*** Begin section ***
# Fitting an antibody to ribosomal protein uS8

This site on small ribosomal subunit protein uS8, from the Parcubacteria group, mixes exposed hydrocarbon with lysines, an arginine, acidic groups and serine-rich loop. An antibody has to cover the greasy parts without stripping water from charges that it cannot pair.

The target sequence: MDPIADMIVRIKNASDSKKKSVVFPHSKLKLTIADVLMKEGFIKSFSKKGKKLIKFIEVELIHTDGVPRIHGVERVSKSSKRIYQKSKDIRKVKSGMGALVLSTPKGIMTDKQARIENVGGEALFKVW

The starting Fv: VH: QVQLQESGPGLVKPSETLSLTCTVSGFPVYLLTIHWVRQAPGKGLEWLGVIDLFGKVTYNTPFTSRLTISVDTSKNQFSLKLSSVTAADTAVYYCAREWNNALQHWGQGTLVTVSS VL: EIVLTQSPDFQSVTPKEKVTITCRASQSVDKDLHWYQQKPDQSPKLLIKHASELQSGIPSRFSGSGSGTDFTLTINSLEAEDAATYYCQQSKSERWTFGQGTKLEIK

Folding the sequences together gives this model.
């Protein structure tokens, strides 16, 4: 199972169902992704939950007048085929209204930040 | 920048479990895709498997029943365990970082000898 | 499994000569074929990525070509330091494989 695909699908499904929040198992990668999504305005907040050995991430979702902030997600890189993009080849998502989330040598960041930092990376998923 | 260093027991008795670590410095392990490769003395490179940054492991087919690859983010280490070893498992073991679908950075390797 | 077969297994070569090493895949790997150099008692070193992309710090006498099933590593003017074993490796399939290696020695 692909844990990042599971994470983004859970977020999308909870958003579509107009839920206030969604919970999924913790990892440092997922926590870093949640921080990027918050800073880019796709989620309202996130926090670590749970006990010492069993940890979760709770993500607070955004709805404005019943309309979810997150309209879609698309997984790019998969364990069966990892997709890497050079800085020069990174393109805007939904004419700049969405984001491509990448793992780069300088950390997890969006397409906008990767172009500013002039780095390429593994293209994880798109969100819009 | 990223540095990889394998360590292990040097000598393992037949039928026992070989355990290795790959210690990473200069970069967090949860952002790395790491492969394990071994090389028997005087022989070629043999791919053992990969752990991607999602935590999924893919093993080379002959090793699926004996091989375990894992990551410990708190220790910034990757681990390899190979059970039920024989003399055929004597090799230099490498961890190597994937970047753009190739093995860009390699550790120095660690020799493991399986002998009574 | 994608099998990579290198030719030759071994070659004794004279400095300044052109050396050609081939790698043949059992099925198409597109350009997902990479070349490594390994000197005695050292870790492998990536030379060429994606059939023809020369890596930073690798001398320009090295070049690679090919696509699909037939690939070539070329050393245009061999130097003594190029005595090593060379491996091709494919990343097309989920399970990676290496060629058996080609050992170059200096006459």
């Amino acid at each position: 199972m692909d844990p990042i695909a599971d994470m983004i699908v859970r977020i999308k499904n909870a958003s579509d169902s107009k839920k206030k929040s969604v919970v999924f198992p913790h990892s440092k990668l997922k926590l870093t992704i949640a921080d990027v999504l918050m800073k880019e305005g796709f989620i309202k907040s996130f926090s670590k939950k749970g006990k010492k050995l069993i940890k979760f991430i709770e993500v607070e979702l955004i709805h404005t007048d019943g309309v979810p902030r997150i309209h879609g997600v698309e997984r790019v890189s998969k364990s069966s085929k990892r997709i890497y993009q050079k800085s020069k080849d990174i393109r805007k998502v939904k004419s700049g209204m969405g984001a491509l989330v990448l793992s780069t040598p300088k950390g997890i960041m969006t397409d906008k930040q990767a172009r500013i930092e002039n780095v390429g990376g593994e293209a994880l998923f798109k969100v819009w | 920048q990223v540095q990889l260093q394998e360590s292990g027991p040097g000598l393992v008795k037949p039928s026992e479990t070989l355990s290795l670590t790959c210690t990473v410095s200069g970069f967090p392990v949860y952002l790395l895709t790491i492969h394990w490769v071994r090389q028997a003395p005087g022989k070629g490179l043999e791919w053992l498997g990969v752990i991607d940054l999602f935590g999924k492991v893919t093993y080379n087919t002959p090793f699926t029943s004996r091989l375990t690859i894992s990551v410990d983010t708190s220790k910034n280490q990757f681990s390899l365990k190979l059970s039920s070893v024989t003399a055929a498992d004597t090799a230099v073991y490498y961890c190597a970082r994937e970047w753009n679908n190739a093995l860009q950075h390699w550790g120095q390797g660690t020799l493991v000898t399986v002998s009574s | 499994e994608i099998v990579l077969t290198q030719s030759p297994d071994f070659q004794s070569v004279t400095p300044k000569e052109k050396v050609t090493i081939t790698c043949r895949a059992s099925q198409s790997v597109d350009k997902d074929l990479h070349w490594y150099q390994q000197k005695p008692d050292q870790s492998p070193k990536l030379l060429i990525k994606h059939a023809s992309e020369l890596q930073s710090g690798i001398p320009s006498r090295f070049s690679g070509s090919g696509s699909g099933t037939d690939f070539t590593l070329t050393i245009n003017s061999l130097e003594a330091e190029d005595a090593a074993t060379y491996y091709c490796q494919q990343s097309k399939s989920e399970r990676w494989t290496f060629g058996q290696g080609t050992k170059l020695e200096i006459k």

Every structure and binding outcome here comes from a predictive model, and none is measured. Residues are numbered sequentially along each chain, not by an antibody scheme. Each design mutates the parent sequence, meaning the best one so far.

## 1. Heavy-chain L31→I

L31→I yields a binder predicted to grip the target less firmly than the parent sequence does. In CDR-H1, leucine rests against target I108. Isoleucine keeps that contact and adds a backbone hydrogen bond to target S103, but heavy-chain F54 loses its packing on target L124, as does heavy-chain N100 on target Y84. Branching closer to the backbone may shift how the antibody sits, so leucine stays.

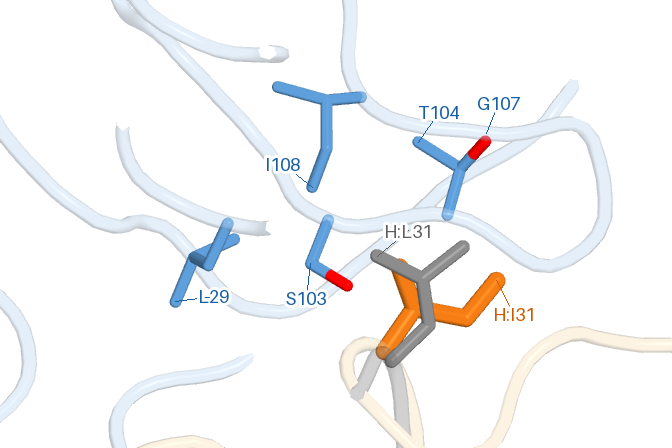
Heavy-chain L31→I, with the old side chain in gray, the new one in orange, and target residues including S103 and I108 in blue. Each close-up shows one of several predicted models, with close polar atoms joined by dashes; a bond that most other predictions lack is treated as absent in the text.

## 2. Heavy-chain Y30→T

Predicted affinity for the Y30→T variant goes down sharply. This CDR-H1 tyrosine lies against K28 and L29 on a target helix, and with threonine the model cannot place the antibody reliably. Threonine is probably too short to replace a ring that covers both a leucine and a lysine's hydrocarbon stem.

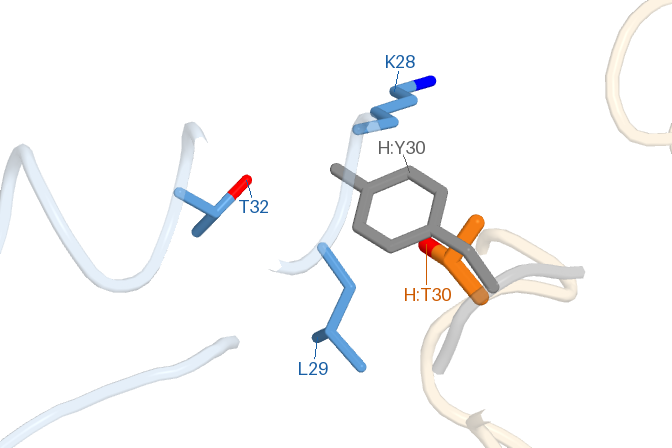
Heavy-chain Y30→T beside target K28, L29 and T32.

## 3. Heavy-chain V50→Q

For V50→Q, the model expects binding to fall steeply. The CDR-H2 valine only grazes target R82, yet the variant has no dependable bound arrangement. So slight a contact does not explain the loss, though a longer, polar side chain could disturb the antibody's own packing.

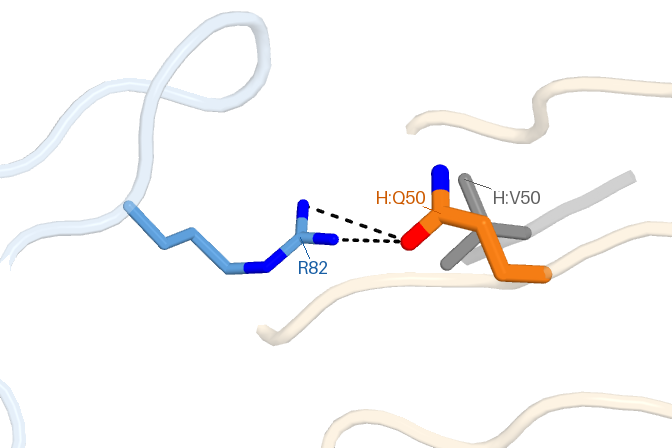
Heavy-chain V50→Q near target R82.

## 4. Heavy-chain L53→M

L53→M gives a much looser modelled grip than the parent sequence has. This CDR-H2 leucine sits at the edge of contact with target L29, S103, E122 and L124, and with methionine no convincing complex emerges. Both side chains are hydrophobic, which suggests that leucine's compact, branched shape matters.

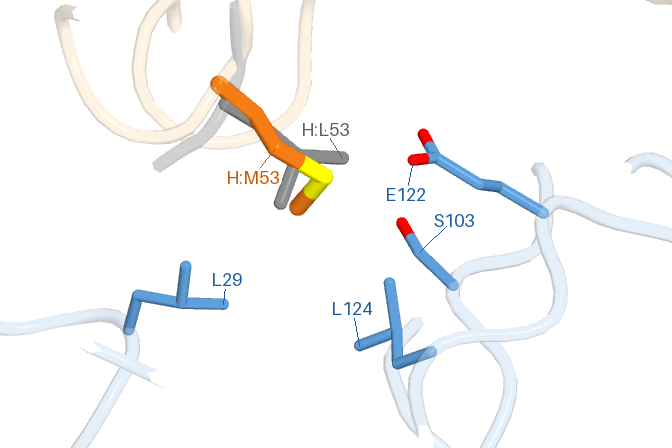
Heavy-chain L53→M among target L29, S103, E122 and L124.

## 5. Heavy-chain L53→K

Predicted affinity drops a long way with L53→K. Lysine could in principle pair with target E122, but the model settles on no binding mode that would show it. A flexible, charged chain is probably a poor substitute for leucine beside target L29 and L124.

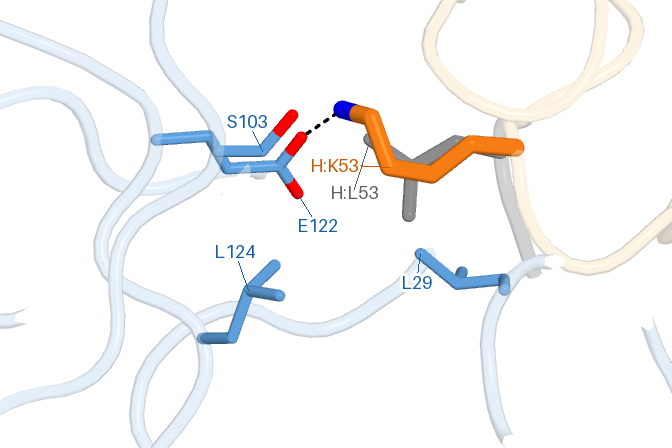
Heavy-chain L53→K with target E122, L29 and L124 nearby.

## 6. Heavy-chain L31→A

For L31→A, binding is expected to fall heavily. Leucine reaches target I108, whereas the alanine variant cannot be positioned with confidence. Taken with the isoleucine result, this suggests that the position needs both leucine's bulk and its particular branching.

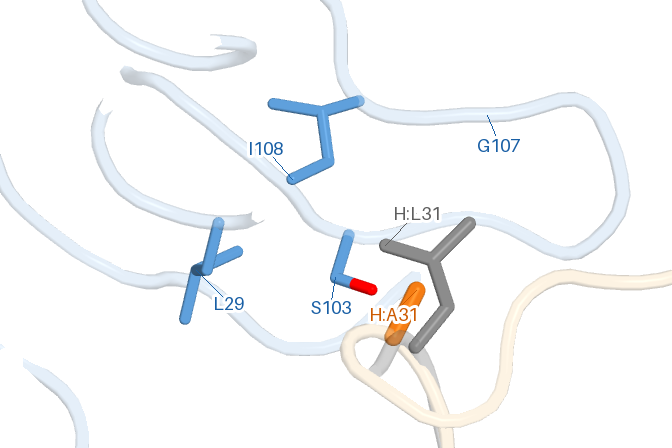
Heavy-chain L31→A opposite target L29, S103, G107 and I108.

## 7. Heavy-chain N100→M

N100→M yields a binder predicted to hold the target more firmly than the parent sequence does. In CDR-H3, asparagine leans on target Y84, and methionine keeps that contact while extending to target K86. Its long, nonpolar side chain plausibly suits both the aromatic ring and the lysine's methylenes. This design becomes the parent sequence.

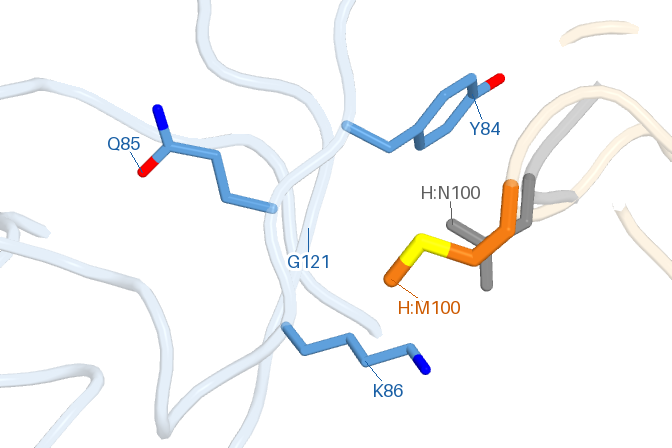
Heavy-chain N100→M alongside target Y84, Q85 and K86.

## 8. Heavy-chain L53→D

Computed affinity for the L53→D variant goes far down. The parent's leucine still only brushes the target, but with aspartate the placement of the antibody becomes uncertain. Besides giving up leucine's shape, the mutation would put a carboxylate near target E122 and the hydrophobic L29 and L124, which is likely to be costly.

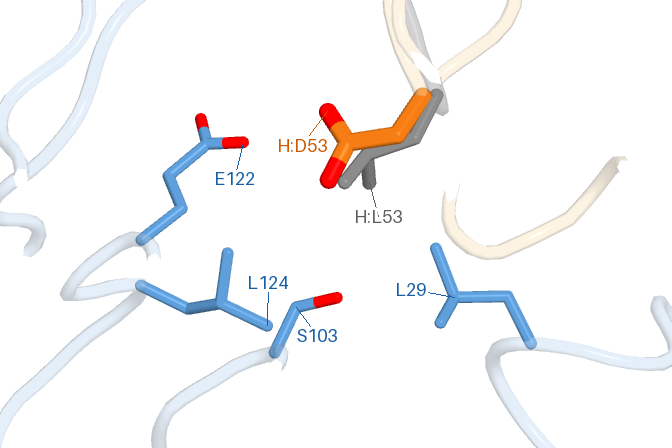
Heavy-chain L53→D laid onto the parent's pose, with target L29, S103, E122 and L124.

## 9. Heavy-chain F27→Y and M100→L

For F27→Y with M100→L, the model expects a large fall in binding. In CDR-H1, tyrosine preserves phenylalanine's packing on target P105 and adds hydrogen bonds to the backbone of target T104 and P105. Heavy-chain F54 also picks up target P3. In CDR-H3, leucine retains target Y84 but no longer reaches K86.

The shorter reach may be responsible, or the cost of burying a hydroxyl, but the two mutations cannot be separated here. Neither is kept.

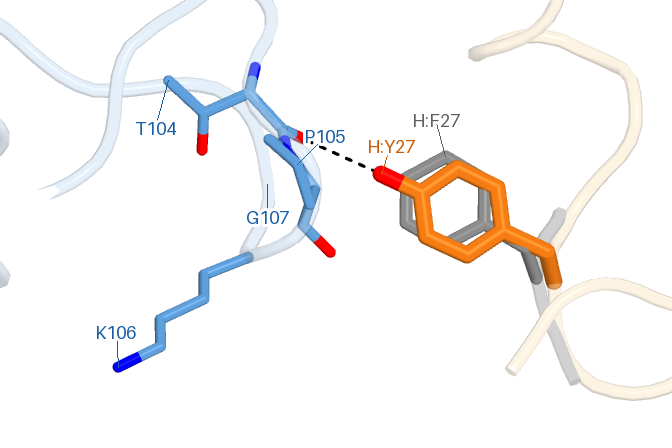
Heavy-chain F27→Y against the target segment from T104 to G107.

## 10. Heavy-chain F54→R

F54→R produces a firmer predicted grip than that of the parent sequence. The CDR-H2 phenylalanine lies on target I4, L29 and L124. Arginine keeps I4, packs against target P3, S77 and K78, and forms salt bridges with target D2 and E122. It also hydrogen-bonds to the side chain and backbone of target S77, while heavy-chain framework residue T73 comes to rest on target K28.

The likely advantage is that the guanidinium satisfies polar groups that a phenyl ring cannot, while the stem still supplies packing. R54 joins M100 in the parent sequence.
*** End section ***
» What is needed
Word for word, quote the lines of the material from the first line through the line with "Folding the sequences", both ends included.

» Result for this exercise
# Fitting an antibody to ribosomal protein uS8

This site on small ribosomal subunit protein uS8, from the Parcubacteria group, mixes exposed hydrocarbon with lysines, an arginine, acidic groups and serine-rich loop. An antibody has to cover the greasy parts without stripping water from charges that it cannot pair.

The target sequence: MDPIADMIVRIKNASDSKKKSVVFPHSKLKLTIADVLMKEGFIKSFSKKGKKLIKFIEVELIHTDGVPRIHGVERVSKSSKRIYQKSKDIRKVKSGMGALVLSTPKGIMTDKQARIENVGGEALFKVW

The starting Fv: VH: QVQLQESGPGLVKPSETLSLTCTVSGFPVYLLTIHWVRQAPGKGLEWLGVIDLFGKVTYNTPFTSRLTISVDTSKNQFSLKLSSVTAADTAVYYCAREWNNALQHWGQGTLVTVSS VL: EIVLTQSPDFQSVTPKEKVTITCRASQSVDKDLHWYQQKPDQSPKLLIKHASELQSGIPSRFSGSGSGTDFTLTINSLEAEDAATYYCQQSKSERWTFGQGTKLEIK

Folding the sequences together gives this model.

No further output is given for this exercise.